Логово смысла и вымысла. Переписка через океан | страница 29
Все вопросы‐ответы этого короткого разговора, как хрестоматийные, Саня даже про себя повторять не станет. Тога все время спадала у Сталина с плеча, и неловким движением суховатой левой руки вождь ее поправлял. Из‐под двери в щель дуло, ноги в сандалиях мерзли. Расстрелять бы когонибудь из хозяйственников. Что смотрит его секретарь Поскребышев, да и другие преторианцы! Сталин задает последний вопрос об этом немолодом жидовине. Вопрос он составил замечательно и предвкушал, как Пастернак закрутится, словно уж на сковородке. Гений всегда на эпоху — один, выразитель. И вождь — один. И поэт — один. И мастер — один. А не разберетесь ли вы, ребята, кто из вас первый?
Сталин удобнее устраивается в кресле, поправляет тогу, чтобы складки падали, как на его будущем монументе где‐нибудь в донских степях, и задает в трубку вопрос. Он творит историю. Нет, сначала Сталин почти упрекает Пастернака: «Я бы на стену лез, если бы узнал, что мой друг поэт арестован». Но Пастернак резонно ответил, что если бы не его, Пастернака, хлопоты — впрочем, хлопотали и Ахматова, и Бухарин, — то Сталин вряд ли бы ему позвонил. Жалобы и ходатайства элиты интеллигенции еще принимались. У Сталина восточная логика: «Но ведь он ваш друг?» Это был тот случай, когда на прямой вопрос надо было давать прямой ответ. <…>
<…> У человека, чья мысль предельно напряжена долгим решением какой‐то задачи, а все ходы многократно проверены, непременно возникает ощущение, что разгадка близка, надо лишь сделать последнее усилие. Последнее ли это усилие, или нет? Но разгадка, как раскрытый лотос, обязательно появляется к утру. Из груди Сани готов был вырваться крик: «Эврика!» Все очень просто, но так вот, под таким неожиданным ракурсом никто и никогда не думал, даже Дима Быков.

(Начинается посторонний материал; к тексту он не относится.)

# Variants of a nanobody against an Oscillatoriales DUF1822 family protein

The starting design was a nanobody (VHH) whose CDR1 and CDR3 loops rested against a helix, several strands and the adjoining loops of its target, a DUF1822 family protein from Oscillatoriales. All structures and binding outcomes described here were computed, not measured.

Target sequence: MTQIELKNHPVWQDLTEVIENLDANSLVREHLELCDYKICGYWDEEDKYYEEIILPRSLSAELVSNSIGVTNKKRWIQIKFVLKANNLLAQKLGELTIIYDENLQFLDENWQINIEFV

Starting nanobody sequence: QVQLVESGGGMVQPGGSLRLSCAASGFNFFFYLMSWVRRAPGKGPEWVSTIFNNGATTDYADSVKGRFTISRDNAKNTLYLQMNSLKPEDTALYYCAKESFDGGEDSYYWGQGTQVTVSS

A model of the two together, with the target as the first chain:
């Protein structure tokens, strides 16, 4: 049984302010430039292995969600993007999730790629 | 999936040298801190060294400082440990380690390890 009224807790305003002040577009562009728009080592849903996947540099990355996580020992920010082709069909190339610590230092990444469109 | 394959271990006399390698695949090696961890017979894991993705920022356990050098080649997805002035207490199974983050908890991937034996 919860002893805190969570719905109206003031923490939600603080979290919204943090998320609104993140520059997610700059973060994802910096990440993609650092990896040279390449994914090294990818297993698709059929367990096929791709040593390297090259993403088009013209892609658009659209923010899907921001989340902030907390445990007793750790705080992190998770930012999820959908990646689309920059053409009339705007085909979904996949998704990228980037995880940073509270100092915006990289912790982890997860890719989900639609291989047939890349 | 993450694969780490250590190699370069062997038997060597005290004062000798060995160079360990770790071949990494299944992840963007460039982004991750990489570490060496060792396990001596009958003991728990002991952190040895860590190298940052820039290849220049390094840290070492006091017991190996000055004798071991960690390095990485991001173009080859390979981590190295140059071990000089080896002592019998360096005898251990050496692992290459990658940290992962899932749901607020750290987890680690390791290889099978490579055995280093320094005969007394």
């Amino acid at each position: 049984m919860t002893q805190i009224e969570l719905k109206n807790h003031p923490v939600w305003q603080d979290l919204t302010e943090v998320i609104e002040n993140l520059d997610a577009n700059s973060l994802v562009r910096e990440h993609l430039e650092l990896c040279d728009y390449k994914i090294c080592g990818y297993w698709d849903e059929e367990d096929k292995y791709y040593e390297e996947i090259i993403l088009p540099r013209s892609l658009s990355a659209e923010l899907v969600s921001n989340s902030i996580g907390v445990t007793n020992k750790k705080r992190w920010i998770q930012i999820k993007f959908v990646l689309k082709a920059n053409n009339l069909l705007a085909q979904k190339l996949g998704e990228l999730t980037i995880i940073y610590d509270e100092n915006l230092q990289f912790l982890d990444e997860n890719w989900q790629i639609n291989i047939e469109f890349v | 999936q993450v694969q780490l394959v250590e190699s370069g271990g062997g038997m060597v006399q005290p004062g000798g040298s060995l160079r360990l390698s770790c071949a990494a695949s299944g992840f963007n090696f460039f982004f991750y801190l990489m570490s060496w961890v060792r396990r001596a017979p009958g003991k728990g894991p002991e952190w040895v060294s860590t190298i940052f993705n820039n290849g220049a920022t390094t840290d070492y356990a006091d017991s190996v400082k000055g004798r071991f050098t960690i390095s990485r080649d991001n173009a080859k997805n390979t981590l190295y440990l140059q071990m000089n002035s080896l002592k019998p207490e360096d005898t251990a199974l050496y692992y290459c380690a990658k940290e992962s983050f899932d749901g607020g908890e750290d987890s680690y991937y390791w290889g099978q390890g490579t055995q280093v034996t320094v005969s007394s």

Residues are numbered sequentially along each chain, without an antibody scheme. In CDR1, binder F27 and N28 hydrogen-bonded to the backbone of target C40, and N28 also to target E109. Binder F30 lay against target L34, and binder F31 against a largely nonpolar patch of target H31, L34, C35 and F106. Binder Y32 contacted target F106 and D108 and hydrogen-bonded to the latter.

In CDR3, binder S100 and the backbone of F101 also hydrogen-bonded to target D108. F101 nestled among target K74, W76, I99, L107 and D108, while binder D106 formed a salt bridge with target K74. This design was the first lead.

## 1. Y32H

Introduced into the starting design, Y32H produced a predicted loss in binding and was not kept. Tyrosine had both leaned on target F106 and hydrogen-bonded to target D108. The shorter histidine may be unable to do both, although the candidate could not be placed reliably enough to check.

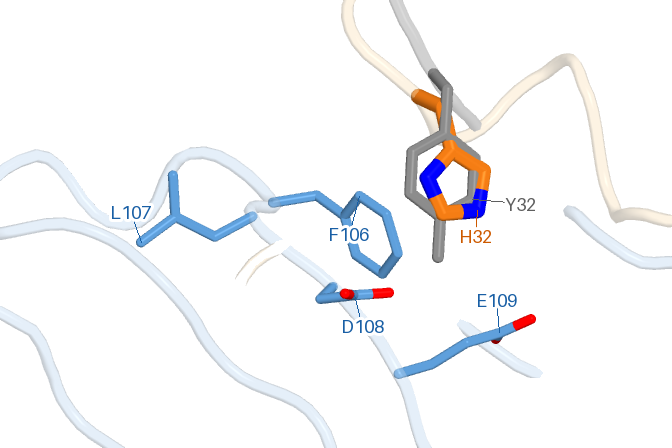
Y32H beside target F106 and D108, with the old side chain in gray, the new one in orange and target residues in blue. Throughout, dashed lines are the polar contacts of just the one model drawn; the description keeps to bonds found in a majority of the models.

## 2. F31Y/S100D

Разгадка таилась в маленькой — хвалебно‐восторженной, дружеской, подчеркнул бы Саня — статейке о ранней книге любовной лирики Пастернака «Сестра моя — жизнь». Но для того чтобы это понять, надо вспомнить о женственной психологии художника вообще. О кокетстве Пастернака, в частности, широко известном его стремлении нравиться во что бы то ни стало, его нетерпимости к конкурентам. Здесь были смутные счеты. Все очень просто — одна страничка рецензии стоила жизни поэту… <…>
<…> А сейчас, по какой‐то неясной игре ассоциаций, Саня вспомнил роковую статейку, которую Мариэтта Омаровна Чудакова, знаменитый профессор, кажется включала в список обязательной литературы. Сразу все совместилось, как старые негативы. Один силуэт проглядывал через другой. Пастернак был, конечно, смертельно обижен!